Napoleon the Pig makes himself ruler of the Animal Farm in Orwell’s 1945 book by lying about Snowball, his rival Pig, and blaming the destructive acts of the former human Farmer Jones on poor Snowball.  He is driven away from the farm by the farm dogs whom Napoleon has taught to think since they were puppies. This, even though Snowball was actually the hero of the animal rebellion that drove the humans away.  Collusion?  Perhaps.  But definitely a lie.  And the PIG Napoleon, once in power begins to keep all improvements to living conditions for the PIGs.  Other animals, he says, are happier with a simpler, hard-working life.  The PIGs begin to dress like men and walk upright and wear long red ties.

Keith Olbermann in the video is very much like Benjamin the Donkey, who is cynical and skeptical about Napoleon’s methods.  He also reads as well as any Pig.  When Boxer the workhorse is wounded defending the farm against neighboring farmers who attack and destroy the windmill, he shrugs off the the wound and works at rebuilding the windmill until he collapses.  Then Napoleon declares Boxer will only get better if he’s taken to the vet’s animal hospital.  But he calls the Knacker (the man who renders dead horses into glue) to take Boxer away.  Benjamin calls him out.  He points out that it says “Knacker” on the van that takes Boxer away, not “veterinarian”.   He points out that Russian Facebook trolls used targeted troll-posts to help get Napoleon his position of power.  But Napoleon gets away with his lies.  Boxer apparently dies in the so-called animal hospital.

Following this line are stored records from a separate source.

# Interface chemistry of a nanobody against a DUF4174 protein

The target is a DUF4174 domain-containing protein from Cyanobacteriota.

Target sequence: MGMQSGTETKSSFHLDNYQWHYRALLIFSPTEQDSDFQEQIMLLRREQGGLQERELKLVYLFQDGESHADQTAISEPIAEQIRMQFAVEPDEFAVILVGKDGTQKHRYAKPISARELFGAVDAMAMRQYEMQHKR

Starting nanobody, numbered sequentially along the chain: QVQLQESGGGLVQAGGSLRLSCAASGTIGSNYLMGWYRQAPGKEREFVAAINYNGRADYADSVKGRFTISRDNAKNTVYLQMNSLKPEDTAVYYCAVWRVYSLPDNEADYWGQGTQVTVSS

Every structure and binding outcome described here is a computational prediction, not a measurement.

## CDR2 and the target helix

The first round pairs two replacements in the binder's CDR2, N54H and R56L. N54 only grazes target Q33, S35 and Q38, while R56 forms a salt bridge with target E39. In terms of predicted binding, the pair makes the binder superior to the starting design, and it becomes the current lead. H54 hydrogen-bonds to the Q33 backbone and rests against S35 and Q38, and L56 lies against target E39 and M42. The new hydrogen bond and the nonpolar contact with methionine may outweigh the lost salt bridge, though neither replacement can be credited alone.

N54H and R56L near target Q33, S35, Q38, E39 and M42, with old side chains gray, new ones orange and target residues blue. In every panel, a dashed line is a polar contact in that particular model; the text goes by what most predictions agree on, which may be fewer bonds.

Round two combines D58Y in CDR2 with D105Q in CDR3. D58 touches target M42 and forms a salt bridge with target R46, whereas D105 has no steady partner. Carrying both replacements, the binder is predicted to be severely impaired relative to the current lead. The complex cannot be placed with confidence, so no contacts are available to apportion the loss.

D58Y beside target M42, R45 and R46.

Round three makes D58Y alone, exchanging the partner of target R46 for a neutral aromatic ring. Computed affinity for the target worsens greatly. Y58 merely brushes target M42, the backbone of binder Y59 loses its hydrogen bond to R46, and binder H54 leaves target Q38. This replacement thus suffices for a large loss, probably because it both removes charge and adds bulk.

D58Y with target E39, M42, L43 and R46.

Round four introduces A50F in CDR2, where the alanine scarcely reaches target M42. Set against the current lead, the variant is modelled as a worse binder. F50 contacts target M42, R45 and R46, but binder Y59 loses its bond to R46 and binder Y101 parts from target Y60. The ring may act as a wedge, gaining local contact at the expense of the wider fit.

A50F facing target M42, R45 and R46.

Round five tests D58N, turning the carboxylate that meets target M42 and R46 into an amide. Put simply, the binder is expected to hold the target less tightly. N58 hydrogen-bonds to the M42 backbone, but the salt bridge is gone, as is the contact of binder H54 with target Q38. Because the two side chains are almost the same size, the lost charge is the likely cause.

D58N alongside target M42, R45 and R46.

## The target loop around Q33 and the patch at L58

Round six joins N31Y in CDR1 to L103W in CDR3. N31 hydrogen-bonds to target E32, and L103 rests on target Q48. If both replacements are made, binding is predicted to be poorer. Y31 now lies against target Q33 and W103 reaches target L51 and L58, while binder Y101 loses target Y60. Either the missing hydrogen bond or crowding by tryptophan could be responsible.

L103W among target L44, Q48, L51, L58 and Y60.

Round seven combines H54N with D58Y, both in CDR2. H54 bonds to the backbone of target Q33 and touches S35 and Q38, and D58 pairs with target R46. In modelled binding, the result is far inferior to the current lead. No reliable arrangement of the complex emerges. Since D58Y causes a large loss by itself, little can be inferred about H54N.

Now, I am not sure which tiny animal on the farm Robert Reich is like, but he is pointing out in this video that once the PIGS got themselves into power on the animal farm, they lie in order to get their agenda operating, enriching all PIGs (or is that GOPs?) and their political donors.  They are doing it all by LYING.  Pigs lie.  We should have learned that lesson by now.  They don’t care who dies and gets rendered into glue.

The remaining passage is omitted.